Deep learning for detection and segmentation of artefact and disease instances in gastrointestinal endoscopy.
Ali S., Dmitrieva M., Ghatwary N., Bano S., Polat G., Temizel A., Krenzer A., Hekalo A., Guo YB., Matuszewski B., Gridach M., Voiculescu I., Yoganand V., Chavan A., Raj A., Nguyen NT., Tran DQ., Huynh LD., Boutry N., Rezvy S., Chen H., Choi YH., Subramanian A., Balasubramanian V., Gao XW., Hu H., Liao Y., Stoyanov D., Daul C., Realdon S., Cannizzaro R., Lamarque D., Tran-Nguyen T., Bailey A., Braden B., East JE., Rittscher J.
The Endoscopy Computer Vision Challenge (EndoCV) is a crowd-sourcing initiative to address eminent problems in developing reliable computer aided detection and diagnosis endoscopy systems and suggest a pathway for clinical translation of technologies. Whilst endoscopy is a widely used diagnostic and treatment tool for hollow-organs, there are several core challenges often faced by endoscopists, mainly: 1) presence of multi-class artefacts that hinder their visual interpretation, and 2) difficulty in identifying subtle precancerous precursors and cancer abnormalities. Artefacts often affect the robustness of deep learning methods applied to the gastrointestinal tract organs as they can be confused with tissue of interest. EndoCV2020 challenges are designed to address research questions in these remits. In this paper, we present a summary of methods developed by the top 17 teams and provide an objective comparison of state-of-the-art methods and methods designed by the participants for two sub-challenges: i) artefact detection and segmentation (EAD2020), and ii) disease detection and segmentation (EDD2020).
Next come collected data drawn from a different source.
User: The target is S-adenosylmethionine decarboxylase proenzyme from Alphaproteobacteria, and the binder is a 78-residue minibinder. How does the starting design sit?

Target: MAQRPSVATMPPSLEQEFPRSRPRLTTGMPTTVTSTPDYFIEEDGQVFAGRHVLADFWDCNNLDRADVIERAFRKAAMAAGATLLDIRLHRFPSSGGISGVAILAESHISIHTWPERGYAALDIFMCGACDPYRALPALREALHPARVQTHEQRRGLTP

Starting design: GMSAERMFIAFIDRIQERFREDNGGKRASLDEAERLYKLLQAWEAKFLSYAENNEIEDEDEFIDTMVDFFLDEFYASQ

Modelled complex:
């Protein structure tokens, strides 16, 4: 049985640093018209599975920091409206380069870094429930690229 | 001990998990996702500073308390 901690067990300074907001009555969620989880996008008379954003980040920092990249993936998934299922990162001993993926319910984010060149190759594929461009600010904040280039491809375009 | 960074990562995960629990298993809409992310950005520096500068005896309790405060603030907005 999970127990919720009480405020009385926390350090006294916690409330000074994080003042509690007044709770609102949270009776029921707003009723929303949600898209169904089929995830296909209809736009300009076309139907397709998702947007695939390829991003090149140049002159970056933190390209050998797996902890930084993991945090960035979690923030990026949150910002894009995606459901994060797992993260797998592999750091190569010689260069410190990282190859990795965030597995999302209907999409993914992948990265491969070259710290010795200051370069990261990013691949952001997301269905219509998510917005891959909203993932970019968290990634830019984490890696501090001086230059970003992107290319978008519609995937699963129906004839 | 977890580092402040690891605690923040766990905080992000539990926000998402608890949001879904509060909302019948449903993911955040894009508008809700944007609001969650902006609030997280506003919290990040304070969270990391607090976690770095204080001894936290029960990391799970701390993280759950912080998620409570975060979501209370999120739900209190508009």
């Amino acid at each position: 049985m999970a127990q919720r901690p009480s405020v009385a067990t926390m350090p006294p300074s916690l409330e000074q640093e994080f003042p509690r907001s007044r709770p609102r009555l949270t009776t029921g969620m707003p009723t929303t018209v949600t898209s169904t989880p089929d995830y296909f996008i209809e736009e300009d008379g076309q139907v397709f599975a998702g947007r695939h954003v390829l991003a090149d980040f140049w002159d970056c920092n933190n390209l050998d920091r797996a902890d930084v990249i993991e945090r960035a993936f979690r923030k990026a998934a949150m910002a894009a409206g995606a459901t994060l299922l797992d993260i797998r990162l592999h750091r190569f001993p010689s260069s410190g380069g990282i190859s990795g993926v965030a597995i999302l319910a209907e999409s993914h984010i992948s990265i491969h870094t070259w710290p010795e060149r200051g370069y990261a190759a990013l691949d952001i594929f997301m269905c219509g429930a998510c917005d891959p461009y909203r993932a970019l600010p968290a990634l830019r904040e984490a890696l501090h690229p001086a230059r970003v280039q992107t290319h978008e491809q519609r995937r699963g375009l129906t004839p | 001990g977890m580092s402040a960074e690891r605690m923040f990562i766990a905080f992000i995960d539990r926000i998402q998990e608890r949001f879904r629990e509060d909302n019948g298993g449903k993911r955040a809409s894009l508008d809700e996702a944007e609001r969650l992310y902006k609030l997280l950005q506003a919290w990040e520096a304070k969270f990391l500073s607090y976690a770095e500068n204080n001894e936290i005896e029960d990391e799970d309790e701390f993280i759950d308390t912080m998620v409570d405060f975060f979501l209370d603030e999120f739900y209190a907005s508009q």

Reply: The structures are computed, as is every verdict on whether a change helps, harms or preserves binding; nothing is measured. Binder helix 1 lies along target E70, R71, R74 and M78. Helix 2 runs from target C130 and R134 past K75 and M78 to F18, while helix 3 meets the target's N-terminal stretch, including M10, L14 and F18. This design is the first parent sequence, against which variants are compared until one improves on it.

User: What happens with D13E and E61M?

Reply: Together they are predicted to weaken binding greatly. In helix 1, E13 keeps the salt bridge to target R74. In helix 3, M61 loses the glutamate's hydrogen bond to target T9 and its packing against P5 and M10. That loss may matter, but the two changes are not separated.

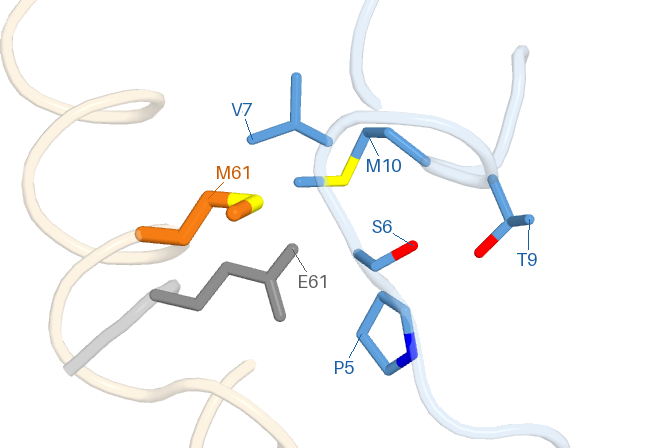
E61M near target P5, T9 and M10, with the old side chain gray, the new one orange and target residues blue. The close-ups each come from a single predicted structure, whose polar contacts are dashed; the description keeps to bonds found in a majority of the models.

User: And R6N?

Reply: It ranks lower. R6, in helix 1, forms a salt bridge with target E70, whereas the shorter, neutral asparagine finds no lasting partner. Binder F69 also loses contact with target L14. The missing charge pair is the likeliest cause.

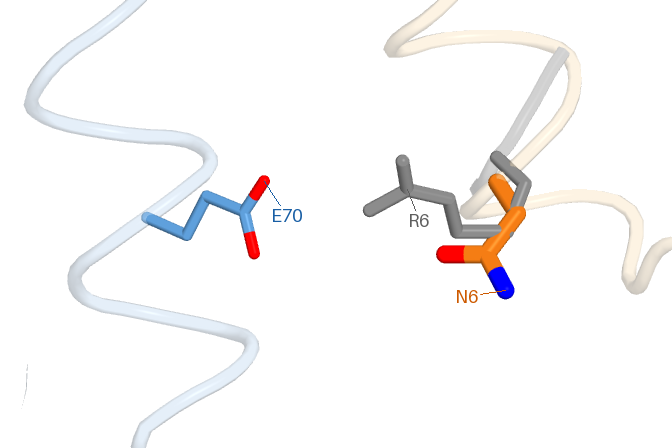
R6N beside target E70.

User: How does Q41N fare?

Multi-center, multi-organ, multi-class, and multi-modal clinical endoscopy datasets were compiled for both EAD2020 and EDD2020 sub-challenges. The out-of-sample generalization ability of detection algorithms was also evaluated. Whilst most teams focused on accuracy improvements, only a few methods hold credibility for clinical usability. The best performing teams provided solutions to tackle class imbalance, and variabilities in size, origin, modality and occurrences by exploring data augmentation, data fusion, and optimal class thresholding techniques.